Here’s a video about the “Dialectic Issue LifeCycle Model”. What’s that, you ask? Well, in (very) crude terms – it’s about how some problems get onto the public and political radar, and how others don’t. “Dialectic” is an academic word meaning “discussion/debate/struggle.” So, fossil fuel companies – to pick an example entirely at random – might try to delay action on cutting carbon dioxide emissions. Theoretically…
The video stars Professor Frank Geels of the Sustainable Consumption Institute at University of Manchester. Here’s an account of a seminar he did last year called “The arduous transition to low carbon energy” . It also stars Caetano Penna, one of his PhD supervisees, who co-developed the “DILC.”
UPDATE 26th April : Someone I sent it to wrote back-
“… I am a bit uncomfortable with the underlying assumption that time unfolds in a linear fashion. Problems go through defined stages according to this model. Is that true? We can develop these simplistic, evolutionary narratives of change with historic case studies but I think change is much messier and contingent. Is there the potential for a problem to skip a stage or develop a new stage or hybridise multiple stages? And there is a significant emphasis on the social without any acknowledgement of nonhumans and the role of space and place. I think it is more useful to think about how change happens through iterative, cyclical, hybrid, and situated processes. Change is a much more complex process than is presented here. The downside of this perspective is that it is much harder to articulate and doesn’t provide any constructive modes of action.”

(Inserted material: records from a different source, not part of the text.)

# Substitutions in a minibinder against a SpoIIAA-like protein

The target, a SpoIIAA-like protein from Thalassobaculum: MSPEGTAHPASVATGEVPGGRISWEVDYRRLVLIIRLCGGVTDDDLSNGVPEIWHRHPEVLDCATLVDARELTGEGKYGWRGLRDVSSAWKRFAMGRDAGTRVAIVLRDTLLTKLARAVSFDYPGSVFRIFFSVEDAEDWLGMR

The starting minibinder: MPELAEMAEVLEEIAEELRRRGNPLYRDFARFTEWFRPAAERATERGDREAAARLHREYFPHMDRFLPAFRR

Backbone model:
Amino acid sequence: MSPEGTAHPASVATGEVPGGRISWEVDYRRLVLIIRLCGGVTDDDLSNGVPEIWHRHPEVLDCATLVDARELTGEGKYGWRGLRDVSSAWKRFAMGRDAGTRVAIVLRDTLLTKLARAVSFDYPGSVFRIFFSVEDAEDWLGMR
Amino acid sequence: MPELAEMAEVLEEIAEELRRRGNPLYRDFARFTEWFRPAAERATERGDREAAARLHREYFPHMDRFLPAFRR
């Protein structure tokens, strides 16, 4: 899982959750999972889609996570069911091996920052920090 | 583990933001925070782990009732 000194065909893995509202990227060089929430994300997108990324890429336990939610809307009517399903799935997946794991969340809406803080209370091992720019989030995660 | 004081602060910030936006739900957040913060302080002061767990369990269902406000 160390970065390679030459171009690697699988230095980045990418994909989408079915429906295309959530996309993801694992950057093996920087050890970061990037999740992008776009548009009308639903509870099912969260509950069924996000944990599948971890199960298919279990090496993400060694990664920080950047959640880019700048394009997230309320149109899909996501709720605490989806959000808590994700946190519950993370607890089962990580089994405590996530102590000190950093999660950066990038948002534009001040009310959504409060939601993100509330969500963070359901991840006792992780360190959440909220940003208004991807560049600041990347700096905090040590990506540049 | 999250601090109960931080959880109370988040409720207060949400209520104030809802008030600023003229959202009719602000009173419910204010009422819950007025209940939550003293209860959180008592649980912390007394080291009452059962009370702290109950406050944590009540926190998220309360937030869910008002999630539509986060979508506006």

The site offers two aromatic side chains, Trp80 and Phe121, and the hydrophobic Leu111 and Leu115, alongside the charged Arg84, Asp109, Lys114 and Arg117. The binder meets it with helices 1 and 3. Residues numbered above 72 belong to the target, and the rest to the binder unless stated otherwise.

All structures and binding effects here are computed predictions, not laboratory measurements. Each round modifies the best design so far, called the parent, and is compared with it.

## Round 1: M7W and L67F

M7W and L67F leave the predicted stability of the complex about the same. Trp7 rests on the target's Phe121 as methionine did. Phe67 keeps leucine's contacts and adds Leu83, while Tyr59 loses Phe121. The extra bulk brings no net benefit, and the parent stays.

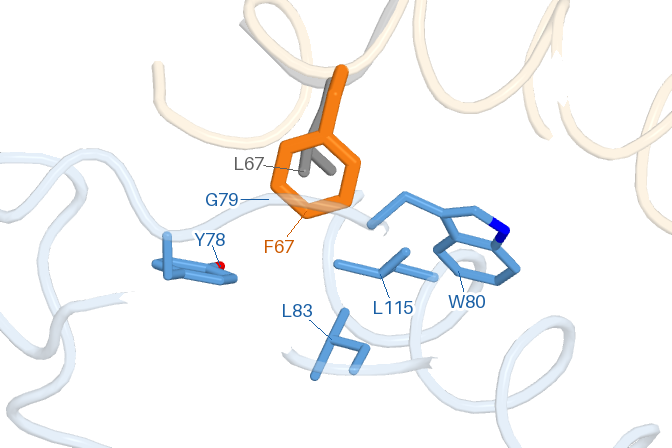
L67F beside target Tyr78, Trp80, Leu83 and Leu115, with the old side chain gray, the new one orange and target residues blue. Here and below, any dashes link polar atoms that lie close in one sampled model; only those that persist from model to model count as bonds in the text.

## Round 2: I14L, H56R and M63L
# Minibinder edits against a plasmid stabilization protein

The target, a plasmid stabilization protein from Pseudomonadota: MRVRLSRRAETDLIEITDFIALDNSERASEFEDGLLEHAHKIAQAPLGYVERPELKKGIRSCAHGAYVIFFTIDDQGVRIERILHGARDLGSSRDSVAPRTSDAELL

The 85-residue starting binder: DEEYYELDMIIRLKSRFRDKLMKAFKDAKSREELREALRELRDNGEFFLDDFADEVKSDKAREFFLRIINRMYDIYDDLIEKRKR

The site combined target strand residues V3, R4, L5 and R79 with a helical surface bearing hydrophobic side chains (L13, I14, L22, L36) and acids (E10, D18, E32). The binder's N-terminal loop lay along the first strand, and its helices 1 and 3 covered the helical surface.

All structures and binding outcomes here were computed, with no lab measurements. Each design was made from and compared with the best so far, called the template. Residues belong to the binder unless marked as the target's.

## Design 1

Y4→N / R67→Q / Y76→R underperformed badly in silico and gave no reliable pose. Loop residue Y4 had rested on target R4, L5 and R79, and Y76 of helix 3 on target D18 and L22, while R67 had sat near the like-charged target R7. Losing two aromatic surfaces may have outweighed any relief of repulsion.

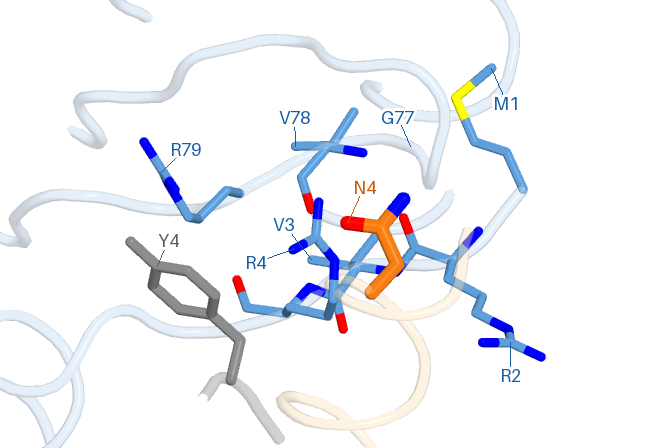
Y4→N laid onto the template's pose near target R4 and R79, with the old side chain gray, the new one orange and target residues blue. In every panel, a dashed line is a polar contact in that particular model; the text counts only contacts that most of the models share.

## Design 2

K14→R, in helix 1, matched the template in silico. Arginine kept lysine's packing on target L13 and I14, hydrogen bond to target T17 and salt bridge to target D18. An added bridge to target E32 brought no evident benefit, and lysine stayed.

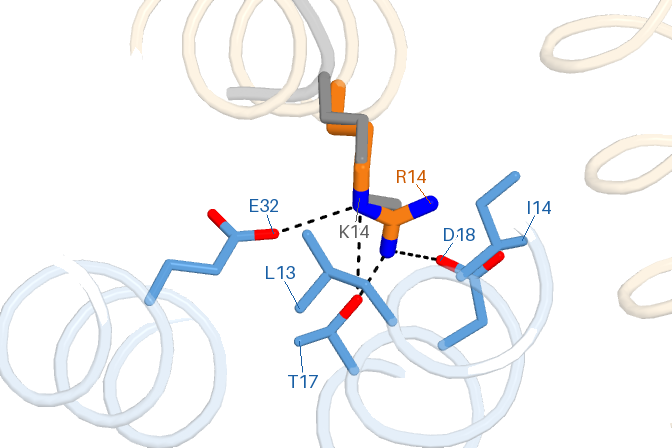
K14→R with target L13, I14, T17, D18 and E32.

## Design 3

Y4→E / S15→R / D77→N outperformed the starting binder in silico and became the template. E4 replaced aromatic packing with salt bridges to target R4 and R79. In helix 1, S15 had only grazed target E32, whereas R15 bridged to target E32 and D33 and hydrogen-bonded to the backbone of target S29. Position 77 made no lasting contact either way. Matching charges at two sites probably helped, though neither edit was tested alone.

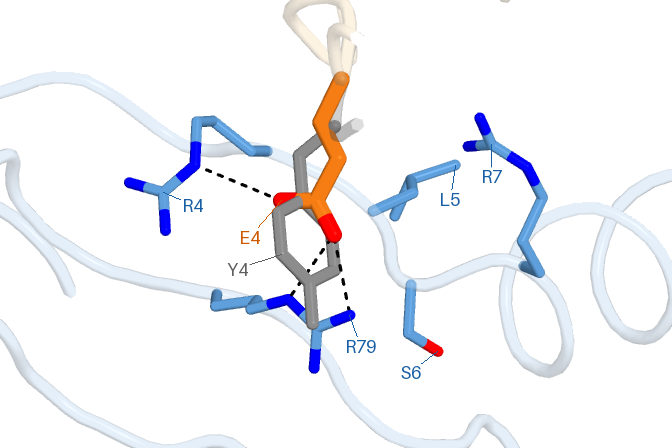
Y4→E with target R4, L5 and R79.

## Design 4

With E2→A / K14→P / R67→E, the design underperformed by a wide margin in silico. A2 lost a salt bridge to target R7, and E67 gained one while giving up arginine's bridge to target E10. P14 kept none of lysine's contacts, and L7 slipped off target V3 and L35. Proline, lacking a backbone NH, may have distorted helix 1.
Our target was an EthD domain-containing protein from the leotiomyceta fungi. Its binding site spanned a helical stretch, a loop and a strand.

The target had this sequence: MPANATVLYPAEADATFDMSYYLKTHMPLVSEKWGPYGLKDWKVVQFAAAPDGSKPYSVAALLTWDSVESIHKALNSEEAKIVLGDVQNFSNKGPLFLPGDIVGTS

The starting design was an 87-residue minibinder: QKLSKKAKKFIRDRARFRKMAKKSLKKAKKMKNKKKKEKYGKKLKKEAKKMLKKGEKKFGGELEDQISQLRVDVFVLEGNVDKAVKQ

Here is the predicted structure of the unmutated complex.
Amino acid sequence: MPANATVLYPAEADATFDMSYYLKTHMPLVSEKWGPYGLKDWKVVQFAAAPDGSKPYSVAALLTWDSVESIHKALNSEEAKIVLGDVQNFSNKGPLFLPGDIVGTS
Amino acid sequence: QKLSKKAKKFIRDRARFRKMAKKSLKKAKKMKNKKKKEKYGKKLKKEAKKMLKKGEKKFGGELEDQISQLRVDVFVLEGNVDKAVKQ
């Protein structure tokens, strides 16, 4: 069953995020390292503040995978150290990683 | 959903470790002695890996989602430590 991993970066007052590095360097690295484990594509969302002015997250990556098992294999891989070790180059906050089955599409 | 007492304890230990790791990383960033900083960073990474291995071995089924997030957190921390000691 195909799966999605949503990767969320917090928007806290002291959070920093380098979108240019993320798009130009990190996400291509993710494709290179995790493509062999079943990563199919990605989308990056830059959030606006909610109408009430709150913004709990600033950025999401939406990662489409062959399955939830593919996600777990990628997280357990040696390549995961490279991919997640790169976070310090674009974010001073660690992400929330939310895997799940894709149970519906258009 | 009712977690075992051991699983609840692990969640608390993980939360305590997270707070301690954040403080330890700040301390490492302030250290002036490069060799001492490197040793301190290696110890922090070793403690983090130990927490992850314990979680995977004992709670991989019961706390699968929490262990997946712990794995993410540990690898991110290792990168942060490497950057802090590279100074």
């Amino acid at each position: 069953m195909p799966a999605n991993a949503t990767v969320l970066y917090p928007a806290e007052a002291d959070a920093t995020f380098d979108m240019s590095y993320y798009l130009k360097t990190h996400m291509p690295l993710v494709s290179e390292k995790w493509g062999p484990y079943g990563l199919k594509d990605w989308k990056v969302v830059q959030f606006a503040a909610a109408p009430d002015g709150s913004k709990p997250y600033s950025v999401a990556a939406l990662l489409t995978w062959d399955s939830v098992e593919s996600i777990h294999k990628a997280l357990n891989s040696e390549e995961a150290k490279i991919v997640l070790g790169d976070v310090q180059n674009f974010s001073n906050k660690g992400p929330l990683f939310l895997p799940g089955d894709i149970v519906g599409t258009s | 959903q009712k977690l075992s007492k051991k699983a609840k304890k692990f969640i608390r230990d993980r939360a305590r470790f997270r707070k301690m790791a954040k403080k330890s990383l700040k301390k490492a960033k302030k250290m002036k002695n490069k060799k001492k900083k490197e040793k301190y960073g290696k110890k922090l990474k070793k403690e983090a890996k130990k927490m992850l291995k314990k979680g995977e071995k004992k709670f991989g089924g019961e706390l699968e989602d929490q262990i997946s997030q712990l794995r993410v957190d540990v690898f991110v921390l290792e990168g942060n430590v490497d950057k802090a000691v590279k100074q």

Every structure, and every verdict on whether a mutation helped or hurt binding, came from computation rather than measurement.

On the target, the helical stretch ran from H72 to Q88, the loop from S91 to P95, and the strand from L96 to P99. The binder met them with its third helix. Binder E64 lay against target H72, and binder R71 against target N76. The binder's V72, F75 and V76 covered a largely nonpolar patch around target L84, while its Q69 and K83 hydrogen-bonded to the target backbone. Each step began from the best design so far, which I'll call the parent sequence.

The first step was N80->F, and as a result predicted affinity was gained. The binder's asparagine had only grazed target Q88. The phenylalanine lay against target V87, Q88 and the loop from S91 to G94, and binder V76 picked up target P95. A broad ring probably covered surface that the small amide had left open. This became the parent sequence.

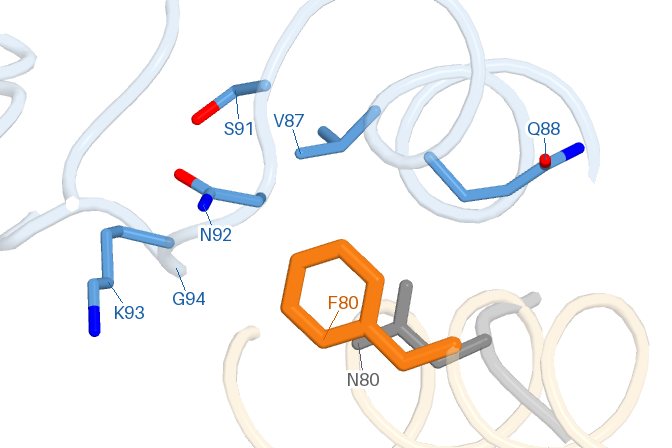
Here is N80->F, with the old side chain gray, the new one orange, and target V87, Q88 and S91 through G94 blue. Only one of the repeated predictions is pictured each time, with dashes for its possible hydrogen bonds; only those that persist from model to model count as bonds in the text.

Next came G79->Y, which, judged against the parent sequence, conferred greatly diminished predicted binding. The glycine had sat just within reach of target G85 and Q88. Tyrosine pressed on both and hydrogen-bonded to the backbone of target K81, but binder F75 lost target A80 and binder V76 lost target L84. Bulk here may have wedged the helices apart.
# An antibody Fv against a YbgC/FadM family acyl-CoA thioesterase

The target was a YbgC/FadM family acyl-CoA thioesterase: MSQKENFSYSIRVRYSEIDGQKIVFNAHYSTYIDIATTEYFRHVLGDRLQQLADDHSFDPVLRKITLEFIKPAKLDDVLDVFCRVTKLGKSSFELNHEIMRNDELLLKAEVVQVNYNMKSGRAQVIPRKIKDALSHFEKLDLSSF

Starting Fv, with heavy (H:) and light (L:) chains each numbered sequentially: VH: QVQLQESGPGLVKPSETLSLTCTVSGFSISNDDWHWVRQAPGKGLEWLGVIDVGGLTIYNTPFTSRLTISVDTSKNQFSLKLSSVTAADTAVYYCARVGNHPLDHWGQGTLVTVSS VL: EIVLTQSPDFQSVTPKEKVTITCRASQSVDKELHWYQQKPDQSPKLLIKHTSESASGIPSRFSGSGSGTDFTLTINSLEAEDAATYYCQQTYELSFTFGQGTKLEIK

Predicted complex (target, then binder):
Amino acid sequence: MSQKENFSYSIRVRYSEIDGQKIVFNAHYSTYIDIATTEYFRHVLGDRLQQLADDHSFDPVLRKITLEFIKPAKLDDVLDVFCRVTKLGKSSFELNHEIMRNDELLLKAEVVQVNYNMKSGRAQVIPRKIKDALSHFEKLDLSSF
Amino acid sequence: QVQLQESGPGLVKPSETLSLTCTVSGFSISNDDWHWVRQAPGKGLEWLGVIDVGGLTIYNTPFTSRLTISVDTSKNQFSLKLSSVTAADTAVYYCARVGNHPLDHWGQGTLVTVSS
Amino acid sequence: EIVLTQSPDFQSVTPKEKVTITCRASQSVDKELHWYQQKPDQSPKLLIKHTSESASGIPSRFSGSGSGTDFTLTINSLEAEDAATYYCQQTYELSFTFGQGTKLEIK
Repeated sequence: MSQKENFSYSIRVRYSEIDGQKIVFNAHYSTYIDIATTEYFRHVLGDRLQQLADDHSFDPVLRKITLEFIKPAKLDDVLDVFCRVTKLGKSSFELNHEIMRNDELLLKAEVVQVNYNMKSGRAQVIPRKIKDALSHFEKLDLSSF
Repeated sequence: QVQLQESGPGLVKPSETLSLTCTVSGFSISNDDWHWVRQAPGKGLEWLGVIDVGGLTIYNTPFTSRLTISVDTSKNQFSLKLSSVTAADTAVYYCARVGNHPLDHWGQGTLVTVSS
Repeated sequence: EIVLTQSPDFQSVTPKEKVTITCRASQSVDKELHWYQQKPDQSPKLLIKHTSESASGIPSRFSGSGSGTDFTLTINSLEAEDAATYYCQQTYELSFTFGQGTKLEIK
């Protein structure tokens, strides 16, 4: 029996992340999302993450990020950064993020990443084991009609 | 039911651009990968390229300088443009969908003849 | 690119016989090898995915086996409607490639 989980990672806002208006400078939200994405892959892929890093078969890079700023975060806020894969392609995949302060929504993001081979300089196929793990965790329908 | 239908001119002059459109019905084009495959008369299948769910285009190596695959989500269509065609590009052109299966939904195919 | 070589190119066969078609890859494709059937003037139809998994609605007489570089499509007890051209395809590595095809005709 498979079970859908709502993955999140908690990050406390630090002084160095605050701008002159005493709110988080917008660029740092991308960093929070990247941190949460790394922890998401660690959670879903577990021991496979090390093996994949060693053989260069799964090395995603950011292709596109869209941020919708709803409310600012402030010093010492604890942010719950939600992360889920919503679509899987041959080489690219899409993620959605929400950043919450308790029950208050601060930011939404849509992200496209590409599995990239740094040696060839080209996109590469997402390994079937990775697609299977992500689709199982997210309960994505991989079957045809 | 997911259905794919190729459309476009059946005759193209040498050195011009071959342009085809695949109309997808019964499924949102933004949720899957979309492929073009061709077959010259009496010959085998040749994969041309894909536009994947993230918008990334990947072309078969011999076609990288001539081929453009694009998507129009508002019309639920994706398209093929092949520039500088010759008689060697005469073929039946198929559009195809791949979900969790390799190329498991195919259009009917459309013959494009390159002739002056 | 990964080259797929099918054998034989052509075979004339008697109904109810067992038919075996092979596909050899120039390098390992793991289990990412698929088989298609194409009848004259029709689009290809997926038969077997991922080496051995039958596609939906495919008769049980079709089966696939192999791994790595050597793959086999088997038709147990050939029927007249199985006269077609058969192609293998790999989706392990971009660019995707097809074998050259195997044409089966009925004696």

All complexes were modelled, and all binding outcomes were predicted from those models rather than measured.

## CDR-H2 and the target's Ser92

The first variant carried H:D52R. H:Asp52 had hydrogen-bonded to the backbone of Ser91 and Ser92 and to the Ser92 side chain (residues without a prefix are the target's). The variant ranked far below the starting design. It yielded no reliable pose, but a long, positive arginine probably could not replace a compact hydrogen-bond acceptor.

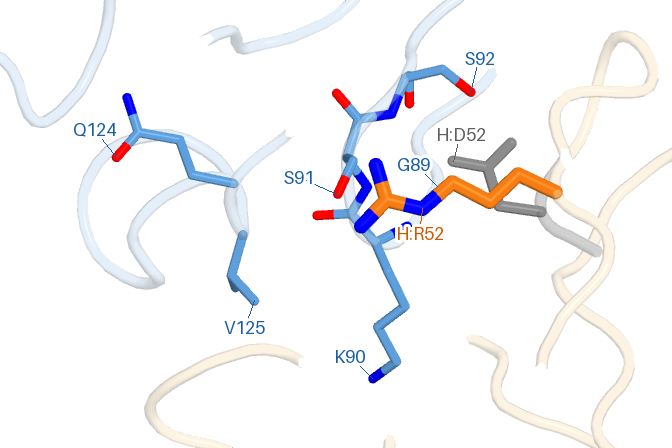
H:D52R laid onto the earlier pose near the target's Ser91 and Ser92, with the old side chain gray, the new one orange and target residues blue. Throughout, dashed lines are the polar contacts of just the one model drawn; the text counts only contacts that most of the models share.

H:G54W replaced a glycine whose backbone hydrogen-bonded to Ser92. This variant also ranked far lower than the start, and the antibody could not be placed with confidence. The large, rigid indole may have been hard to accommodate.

I replied (I paraphrase) “Thanks! Some caveats (esp re linearity/potential “stuck”/oscillating between stages) got left on the cutting room floor to keep the narrative tight – it’s a 5 minute video, not a 3 year PhD”. That was probably a) self-serving and b) unduly defensive? Fwiw, I think the folks who came up with the DILC (not me!) are aware of most (all?) of those points, but they certainly need to be raised. The model (and it’s a model, not a theory) is young, it needs helpful pokes like this, and therefore I’m dead grateful!